### Work instruction
Below are the entries. Print only the lines starting at the one with "What follows from" and ending at the one with "L102->P with target", exactly, with no pictures.

—————

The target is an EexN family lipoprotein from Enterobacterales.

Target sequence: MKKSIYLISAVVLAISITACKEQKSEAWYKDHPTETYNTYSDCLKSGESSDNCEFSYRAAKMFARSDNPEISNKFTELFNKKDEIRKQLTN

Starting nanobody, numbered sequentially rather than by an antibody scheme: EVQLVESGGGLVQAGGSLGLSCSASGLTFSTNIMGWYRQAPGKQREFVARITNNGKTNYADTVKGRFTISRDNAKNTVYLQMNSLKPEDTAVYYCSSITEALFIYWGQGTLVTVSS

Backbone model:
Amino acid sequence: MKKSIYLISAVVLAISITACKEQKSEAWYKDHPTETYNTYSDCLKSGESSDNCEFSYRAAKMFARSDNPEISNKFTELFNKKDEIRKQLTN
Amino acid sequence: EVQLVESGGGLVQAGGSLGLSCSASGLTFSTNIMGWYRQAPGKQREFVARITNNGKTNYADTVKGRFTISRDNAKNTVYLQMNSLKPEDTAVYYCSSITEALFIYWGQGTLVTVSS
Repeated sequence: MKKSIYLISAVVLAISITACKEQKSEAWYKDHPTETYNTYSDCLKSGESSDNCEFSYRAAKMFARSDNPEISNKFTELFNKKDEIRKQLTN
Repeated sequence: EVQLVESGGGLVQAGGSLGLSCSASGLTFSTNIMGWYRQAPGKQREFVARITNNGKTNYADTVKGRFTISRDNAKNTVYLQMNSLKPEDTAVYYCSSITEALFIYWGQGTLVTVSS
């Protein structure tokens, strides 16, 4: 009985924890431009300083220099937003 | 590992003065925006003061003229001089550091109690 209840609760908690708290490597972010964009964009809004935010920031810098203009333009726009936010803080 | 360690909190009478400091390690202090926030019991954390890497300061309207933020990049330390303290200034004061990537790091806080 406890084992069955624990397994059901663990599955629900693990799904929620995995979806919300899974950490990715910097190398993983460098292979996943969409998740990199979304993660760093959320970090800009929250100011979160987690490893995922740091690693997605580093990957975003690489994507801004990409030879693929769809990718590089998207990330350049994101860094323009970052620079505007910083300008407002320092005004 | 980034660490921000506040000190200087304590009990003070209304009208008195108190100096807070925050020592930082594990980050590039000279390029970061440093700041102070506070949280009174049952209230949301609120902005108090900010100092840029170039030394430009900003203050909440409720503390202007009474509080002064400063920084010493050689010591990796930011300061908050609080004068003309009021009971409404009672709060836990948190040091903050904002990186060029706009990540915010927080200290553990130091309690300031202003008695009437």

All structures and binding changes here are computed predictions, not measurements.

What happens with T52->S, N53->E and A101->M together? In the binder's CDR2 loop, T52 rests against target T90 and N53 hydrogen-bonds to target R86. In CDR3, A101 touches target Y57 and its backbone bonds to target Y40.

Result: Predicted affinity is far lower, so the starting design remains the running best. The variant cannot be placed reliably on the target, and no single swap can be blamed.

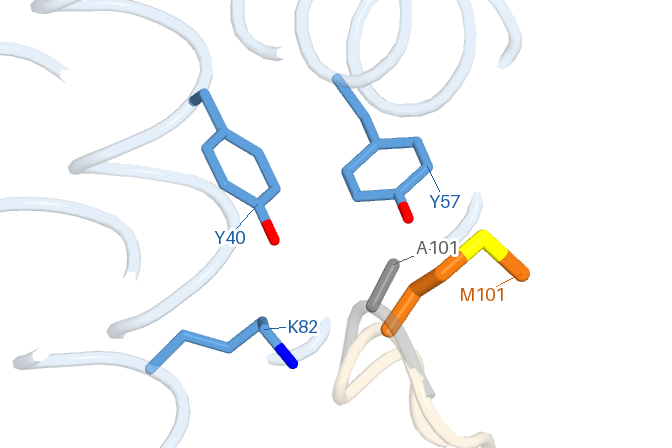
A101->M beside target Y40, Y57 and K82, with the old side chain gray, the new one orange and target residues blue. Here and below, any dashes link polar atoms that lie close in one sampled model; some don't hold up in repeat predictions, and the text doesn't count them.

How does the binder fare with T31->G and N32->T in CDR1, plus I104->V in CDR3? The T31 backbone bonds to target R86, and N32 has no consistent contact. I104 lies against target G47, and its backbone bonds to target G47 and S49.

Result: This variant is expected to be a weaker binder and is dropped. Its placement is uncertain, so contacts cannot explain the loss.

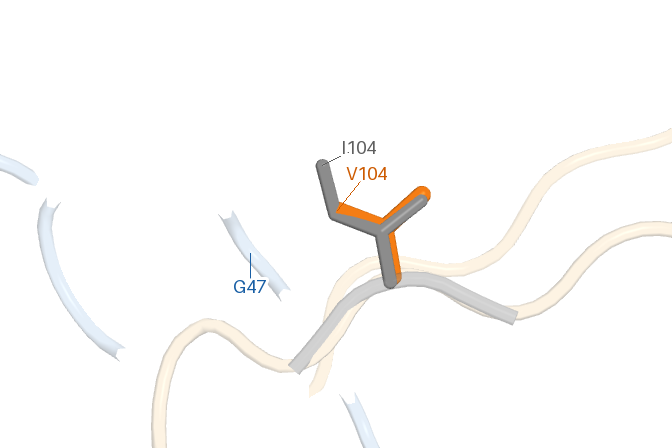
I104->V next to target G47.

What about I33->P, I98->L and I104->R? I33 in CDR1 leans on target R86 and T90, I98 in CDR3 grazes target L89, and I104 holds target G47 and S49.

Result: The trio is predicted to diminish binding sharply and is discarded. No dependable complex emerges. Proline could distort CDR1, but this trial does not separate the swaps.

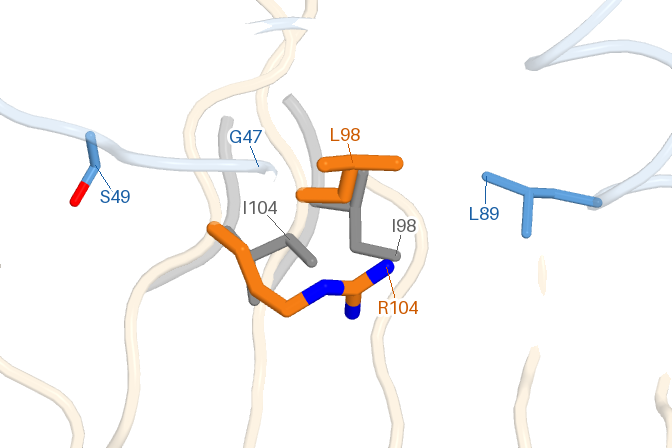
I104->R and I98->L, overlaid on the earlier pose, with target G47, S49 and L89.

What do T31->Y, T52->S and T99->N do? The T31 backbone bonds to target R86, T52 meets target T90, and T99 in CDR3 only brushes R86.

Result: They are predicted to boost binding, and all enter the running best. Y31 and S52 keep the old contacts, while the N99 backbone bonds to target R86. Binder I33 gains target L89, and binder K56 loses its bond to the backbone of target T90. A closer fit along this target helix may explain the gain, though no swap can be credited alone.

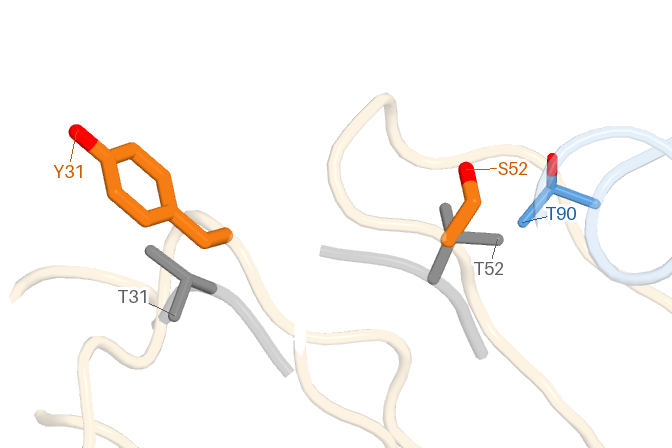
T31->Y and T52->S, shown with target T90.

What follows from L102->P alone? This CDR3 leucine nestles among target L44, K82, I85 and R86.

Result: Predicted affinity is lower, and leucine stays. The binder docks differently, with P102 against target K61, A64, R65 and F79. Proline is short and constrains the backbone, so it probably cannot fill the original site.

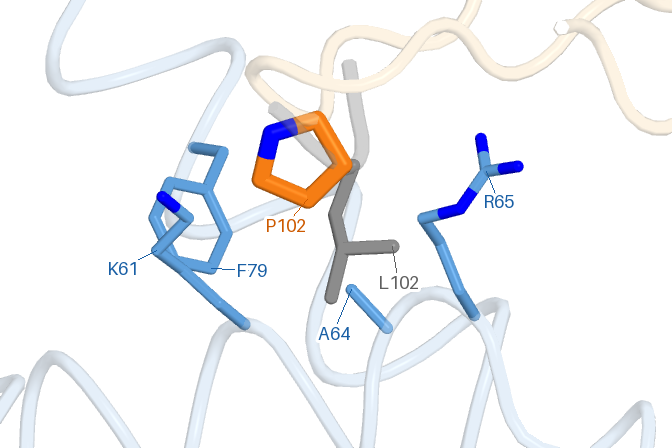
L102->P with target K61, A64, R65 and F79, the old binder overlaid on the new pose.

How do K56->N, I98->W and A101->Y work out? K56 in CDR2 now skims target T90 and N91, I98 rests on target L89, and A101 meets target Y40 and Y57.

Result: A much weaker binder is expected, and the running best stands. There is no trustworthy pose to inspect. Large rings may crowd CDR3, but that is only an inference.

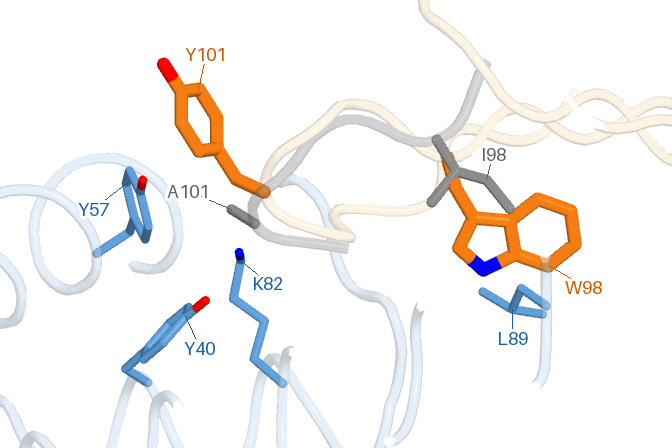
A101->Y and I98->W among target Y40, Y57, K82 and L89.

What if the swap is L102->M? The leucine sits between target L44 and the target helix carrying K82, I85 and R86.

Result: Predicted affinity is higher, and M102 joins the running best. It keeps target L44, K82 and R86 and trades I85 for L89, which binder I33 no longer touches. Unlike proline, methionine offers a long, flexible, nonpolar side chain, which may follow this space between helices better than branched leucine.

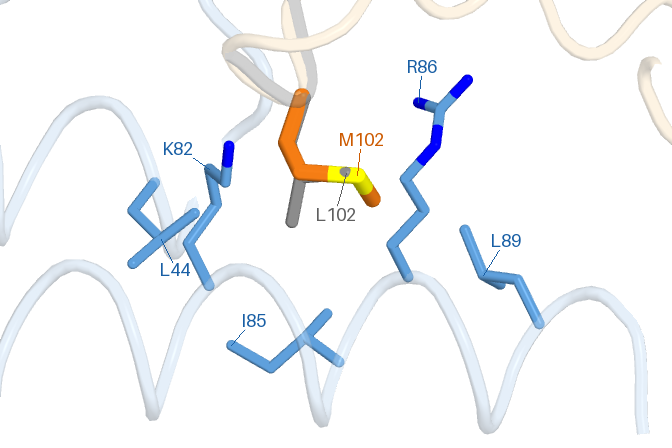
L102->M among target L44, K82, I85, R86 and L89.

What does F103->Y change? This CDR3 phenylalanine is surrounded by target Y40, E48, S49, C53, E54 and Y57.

—————

### The completed task
What follows from L102->P alone? This CDR3 leucine nestles among target L44, K82, I85 and R86.

Result: Predicted affinity is lower, and leucine stays. The binder docks differently, with P102 against target K61, A64, R65 and F79. Proline is short and constrains the backbone, so it probably cannot fill the original site.

L102->P with target K61, A64, R65 and F79, the old binder overlaid on the new pose.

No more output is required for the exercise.